### MATERIAL SHOWN ###

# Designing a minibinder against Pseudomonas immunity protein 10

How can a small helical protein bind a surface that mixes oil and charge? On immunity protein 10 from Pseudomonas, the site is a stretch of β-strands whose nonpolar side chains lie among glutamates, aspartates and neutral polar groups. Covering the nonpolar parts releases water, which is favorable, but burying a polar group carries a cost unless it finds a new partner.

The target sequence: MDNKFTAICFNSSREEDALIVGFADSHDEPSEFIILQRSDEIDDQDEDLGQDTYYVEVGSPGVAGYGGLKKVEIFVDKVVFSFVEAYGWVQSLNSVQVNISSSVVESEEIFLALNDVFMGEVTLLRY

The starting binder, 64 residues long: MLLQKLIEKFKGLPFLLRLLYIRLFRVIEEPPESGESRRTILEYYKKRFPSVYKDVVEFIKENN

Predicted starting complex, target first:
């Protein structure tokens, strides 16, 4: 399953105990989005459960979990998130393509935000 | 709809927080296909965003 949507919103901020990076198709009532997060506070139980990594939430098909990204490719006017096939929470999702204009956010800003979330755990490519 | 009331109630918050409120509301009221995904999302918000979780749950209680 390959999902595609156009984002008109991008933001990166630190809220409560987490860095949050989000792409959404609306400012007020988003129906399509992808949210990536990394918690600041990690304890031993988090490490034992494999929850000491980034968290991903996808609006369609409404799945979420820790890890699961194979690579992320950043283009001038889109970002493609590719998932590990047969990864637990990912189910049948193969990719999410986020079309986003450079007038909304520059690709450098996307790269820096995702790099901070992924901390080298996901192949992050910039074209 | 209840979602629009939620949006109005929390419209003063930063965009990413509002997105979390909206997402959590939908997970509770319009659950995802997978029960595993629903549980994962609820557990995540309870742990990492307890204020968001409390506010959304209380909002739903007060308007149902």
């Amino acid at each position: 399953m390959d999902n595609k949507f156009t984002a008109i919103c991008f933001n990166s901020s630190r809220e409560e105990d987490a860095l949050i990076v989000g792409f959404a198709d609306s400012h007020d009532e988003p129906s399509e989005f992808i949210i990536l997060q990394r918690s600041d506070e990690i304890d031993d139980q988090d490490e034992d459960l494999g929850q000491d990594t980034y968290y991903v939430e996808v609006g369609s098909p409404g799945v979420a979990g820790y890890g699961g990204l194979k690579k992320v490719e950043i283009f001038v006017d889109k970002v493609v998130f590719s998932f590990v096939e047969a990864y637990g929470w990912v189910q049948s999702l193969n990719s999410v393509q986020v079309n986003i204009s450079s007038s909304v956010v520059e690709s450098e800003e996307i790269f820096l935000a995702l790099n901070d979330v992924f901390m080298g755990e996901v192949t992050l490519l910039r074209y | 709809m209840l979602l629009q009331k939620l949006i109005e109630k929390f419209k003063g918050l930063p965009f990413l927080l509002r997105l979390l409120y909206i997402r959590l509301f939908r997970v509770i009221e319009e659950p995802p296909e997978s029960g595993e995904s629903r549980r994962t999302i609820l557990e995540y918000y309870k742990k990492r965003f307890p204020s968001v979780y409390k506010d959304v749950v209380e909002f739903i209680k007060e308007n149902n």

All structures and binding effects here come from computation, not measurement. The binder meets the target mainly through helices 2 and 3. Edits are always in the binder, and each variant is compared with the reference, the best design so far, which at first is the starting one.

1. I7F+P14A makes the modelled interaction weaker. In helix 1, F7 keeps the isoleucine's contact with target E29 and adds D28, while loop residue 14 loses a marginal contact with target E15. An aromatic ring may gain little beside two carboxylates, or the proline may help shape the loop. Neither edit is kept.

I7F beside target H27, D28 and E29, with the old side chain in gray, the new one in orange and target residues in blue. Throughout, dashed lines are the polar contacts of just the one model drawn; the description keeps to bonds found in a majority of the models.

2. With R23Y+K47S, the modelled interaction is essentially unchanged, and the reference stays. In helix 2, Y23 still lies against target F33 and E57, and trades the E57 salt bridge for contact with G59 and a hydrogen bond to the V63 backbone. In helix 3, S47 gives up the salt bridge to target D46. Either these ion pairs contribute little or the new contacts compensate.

###
### MATERIAL SHOWN ###

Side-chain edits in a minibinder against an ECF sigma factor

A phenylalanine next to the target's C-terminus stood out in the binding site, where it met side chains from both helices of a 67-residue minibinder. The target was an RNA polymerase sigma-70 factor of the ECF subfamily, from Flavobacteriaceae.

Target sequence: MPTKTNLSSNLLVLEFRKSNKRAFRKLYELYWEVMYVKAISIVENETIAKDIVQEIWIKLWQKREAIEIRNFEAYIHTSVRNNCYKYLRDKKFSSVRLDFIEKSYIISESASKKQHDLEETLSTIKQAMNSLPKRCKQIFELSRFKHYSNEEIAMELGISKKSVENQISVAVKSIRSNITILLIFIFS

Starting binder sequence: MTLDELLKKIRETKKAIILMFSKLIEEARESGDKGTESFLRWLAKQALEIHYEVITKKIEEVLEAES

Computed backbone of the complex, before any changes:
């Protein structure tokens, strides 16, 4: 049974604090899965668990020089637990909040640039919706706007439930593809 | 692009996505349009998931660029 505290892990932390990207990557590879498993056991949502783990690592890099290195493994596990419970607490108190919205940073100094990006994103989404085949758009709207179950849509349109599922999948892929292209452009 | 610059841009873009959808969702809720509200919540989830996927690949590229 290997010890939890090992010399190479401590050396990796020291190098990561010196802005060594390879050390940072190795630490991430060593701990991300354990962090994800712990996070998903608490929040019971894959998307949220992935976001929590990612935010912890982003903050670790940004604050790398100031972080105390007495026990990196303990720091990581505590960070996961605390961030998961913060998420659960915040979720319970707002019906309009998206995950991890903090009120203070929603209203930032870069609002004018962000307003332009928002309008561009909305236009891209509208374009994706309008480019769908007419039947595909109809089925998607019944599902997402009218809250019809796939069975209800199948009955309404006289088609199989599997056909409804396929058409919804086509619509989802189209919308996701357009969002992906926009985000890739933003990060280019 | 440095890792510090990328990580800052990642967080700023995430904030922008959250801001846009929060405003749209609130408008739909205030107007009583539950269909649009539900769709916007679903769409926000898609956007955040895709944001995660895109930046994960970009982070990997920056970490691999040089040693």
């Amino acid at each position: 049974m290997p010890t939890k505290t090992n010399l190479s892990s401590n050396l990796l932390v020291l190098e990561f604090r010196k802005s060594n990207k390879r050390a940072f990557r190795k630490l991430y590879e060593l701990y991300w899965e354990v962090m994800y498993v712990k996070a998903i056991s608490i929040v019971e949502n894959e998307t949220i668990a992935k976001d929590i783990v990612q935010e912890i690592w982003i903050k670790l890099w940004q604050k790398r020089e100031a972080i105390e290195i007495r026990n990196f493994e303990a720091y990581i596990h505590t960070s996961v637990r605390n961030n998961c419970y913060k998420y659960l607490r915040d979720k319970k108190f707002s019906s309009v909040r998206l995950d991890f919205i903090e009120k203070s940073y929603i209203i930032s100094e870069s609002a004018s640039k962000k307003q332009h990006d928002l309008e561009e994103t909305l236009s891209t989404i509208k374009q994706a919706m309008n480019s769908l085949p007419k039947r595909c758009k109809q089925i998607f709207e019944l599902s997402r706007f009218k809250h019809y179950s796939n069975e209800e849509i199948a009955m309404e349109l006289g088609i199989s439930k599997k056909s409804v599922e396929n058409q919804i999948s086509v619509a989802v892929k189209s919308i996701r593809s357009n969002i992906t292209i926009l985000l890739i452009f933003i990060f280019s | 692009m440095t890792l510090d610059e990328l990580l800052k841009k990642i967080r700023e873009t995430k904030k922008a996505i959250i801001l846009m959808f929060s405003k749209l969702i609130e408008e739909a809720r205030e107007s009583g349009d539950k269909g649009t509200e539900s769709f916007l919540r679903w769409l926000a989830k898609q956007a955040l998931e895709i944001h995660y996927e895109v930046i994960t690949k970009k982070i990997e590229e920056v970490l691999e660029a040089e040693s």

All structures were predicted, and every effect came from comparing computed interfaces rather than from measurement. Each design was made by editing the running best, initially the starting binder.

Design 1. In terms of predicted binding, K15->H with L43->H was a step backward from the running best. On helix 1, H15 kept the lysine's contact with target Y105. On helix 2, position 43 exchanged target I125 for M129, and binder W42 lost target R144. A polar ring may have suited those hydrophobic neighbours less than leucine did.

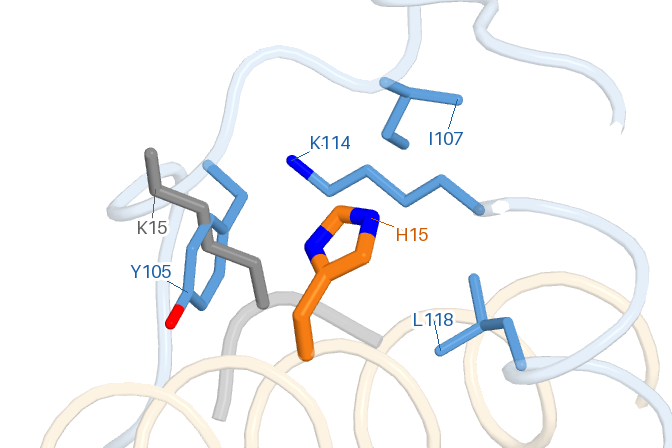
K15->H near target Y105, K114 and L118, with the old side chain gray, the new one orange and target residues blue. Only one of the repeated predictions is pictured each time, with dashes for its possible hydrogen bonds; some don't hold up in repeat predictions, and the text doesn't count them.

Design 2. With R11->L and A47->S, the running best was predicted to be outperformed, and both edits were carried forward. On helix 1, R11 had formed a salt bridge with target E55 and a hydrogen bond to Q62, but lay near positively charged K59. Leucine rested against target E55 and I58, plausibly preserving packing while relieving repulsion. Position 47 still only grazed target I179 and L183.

###

- [PROBLEM]: Search the data above for lines holding "residues" and copy each of them.

- [YOUR RESPONSE]:
The starting binder, 64 residues long: MLLQKLIEKFKGLPFLLRLLYIRLFRVIEEPPESGESRRTILEYYKKRFPSVYKDVVEFIKENN
I7F beside target H27, D28 and E29, with the old side chain in gray, the new one in orange and target residues in blue. Throughout, dashed lines are the polar contacts of just the one model drawn; the description keeps to bonds found in a majority of the models.
K15->H near target Y105, K114 and L118, with the old side chain gray, the new one orange and target residues blue. Only one of the repeated predictions is pictured each time, with dashes for its possible hydrogen bonds; some don't hold up in repeat predictions, and the text doesn't count them.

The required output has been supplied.